Autres aspect clé de la coopération internationale en matière d’apprentissage en et du français, l’initiative IFADEM (Initiative francophone pour la formation à distance des maîtres) déployée en 2008 dans 16 pays, soutient les États partenaires dans le renforcement des capacités de leurs enseignants et des personnels de supervision dans l’enseignement du et en français. Pour cela, elle met en œuvre des dispositifs d’autoformation en partie ou totalement à distance, des pratiques innovantes et d’emploi de nouveaux outils didactiques ; elle soutient également le renforcement des capacités professionnelles des enseignants ayant peu ou pas de formation initiale ; l’amélioration des méthodes d’enseignement, ainsi que l’accompagnement des États dans la définition de leurs stratégies nationales de formation continue des enseignants du primaire.

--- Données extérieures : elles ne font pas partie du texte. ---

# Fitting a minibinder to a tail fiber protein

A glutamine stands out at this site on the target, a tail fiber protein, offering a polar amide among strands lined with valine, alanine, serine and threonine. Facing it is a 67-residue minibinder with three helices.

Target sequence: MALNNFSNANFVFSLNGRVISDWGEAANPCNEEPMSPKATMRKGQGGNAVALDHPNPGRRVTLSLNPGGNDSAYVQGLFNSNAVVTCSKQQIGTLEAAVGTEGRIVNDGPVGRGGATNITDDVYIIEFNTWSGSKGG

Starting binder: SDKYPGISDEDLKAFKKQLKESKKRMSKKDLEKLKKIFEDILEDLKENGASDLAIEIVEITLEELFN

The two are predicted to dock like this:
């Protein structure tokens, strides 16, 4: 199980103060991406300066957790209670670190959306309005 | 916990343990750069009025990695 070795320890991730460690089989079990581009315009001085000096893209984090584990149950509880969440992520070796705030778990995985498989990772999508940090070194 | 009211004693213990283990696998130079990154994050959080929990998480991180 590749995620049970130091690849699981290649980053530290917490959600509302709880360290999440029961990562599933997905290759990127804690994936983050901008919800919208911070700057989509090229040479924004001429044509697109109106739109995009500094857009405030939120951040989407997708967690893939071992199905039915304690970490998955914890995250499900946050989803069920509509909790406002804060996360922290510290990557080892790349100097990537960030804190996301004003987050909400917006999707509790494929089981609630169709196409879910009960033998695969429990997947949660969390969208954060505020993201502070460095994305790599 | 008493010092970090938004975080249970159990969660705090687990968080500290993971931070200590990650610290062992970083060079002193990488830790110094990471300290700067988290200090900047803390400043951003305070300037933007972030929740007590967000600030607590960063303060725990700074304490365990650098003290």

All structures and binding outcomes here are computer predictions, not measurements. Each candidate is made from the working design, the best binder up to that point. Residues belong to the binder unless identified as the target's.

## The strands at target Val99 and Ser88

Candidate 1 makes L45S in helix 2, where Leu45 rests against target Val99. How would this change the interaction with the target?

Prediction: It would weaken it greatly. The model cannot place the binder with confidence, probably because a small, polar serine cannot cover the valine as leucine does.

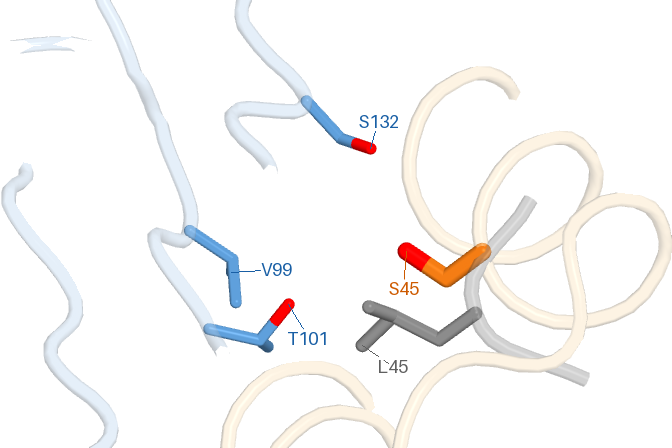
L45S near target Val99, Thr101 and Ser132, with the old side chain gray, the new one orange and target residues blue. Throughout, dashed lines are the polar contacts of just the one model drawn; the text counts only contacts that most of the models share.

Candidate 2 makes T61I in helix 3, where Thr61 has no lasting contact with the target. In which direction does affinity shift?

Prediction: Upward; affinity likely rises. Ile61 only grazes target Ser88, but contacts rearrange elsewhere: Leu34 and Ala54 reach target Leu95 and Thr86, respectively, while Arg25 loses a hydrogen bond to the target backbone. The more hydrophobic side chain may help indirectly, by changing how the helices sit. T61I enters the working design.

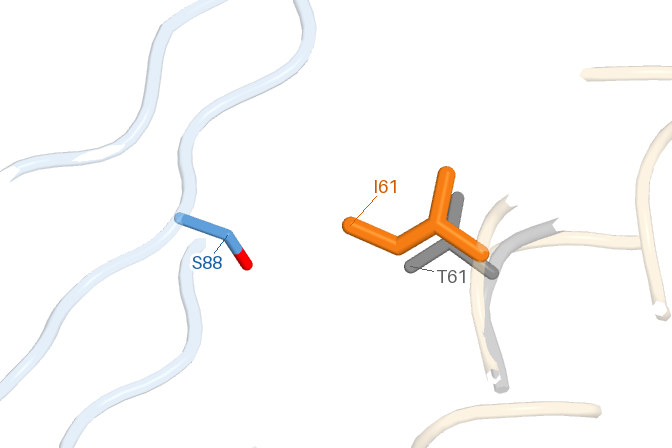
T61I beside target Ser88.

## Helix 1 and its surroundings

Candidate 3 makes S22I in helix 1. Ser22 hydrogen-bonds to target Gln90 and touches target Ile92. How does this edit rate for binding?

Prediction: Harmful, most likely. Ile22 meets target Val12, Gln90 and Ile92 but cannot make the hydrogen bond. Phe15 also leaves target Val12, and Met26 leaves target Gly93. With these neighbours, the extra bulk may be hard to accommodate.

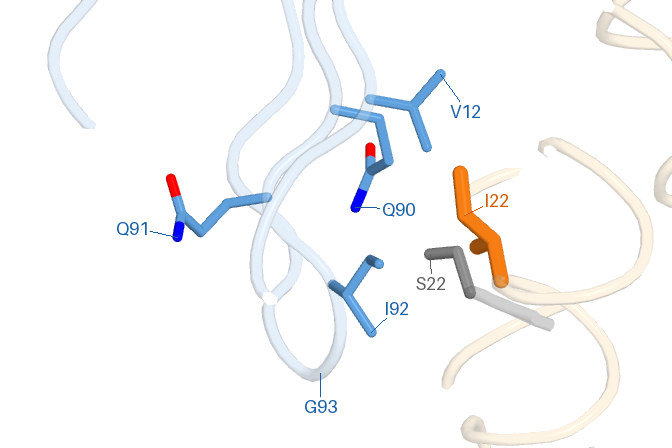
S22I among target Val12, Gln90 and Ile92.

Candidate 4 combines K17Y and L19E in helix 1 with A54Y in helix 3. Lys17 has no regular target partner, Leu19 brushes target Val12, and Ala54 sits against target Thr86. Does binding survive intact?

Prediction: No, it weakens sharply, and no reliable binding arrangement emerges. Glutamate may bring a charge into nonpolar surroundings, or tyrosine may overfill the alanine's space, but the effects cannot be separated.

IFADEM : Un nouveau dispositif techno pédagogique au Sénégal

La phase d’expérimentation d’IFADEM au Sénégal, initiée fin 2014, a été l’occasion de tester un nouveau dispositif technologique reposant sur une dotation individuelle des acteurs ciblés en tablettes connectées à internet, accompagnées d’outils tels qu’une plateforme de type Edx, permettant d’accéder à des contenus d’autoformation contextualisés et des outils de communication numériques (Outils Google Education).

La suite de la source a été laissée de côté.